This study introduces machine learning (ML) concepts to undergraduate polymer science students via a hands-on workshop. The workshop improved students' understanding and confidence in applying ML techniques in materials science research.
Area of Science:
- Materials Science
- Polymer Engineering
- Computational Science
Background:
- Artificial intelligence (AI) and machine learning (ML) are increasingly vital in scientific research, including materials discovery and data analysis.
- Integrating AI/ML tools into research requires foundational understanding, which can be fostered through undergraduate education.
Purpose of the Study:
- To introduce fundamental machine learning concepts to undergraduate students.
- To enhance the adoption of AI/ML approaches in scientific research through early education.
- To integrate ML into a polymer science and engineering course via a practical workshop.
Main Methods:
- A hands-on, application-focused workshop was developed and delivered to undergraduate students in a polymer science and engineering course.
- Students engaged with the complete machine learning workflow: data cleaning, model training, performance evaluation, and result interpretation.
- A polymer solubility dataset, generated via visual inspection, was utilized for practical application.
Main Results:
- Pre- and post-workshop surveys demonstrated a measurable improvement in students' understanding of machine learning concepts.
- Student confidence in applying machine learning techniques to materials science problems increased significantly.

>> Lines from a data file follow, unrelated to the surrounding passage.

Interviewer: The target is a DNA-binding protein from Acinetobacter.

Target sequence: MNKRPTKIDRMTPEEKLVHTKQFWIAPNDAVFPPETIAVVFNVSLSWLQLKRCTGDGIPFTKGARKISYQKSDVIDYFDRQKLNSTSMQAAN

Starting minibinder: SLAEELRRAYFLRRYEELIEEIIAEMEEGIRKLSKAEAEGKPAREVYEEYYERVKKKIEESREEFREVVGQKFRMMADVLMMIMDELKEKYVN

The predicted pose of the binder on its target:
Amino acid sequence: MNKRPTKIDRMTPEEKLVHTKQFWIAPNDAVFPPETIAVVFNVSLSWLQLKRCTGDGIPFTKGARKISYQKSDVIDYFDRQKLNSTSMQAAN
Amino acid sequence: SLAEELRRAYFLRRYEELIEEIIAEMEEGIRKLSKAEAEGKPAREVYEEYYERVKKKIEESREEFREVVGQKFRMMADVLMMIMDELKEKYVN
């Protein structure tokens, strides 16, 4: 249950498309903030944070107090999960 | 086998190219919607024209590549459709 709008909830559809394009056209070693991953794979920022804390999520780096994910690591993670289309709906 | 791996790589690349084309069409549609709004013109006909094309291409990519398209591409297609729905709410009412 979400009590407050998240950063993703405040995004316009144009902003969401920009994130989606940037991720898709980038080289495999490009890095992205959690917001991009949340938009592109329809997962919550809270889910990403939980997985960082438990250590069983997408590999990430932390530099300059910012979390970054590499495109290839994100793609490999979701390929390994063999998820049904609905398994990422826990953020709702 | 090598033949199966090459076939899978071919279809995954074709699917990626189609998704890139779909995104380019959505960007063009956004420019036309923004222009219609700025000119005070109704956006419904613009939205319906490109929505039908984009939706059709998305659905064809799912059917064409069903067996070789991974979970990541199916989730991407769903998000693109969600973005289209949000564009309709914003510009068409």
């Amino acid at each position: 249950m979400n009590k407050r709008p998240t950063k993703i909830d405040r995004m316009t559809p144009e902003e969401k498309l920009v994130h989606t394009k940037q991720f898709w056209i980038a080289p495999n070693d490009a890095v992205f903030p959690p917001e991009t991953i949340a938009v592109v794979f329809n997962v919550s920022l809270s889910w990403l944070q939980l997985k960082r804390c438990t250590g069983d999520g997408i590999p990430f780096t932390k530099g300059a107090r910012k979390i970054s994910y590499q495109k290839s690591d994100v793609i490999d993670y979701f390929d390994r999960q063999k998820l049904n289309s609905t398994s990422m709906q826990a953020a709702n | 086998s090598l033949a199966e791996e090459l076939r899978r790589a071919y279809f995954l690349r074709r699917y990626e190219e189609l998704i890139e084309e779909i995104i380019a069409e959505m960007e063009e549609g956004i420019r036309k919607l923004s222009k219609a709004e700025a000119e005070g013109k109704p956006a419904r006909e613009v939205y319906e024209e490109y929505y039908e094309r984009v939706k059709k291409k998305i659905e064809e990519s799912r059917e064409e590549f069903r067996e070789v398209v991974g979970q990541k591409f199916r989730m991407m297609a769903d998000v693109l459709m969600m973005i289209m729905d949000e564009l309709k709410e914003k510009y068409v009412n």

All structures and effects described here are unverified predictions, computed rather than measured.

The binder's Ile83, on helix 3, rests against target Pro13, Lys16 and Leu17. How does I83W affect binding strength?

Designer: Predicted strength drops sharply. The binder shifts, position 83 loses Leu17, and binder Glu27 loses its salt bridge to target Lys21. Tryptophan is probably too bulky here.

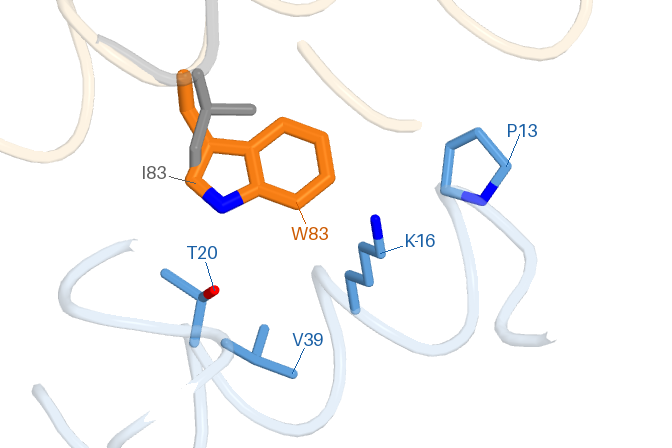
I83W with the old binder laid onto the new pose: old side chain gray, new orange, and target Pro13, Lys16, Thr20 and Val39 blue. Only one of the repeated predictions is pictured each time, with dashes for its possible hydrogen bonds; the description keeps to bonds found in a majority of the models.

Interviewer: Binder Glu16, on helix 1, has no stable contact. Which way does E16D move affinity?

- The workshop successfully integrated new computational concepts into existing materials science coursework.
Conclusions:
- Foundational exposure to machine learning in undergraduate education can enhance its adoption in scientific research.
- A hands-on workshop is an effective method for teaching machine learning workflows to polymer science students.
- Integrating machine learning into materials science curricula bridges fundamental concepts with practical research applications.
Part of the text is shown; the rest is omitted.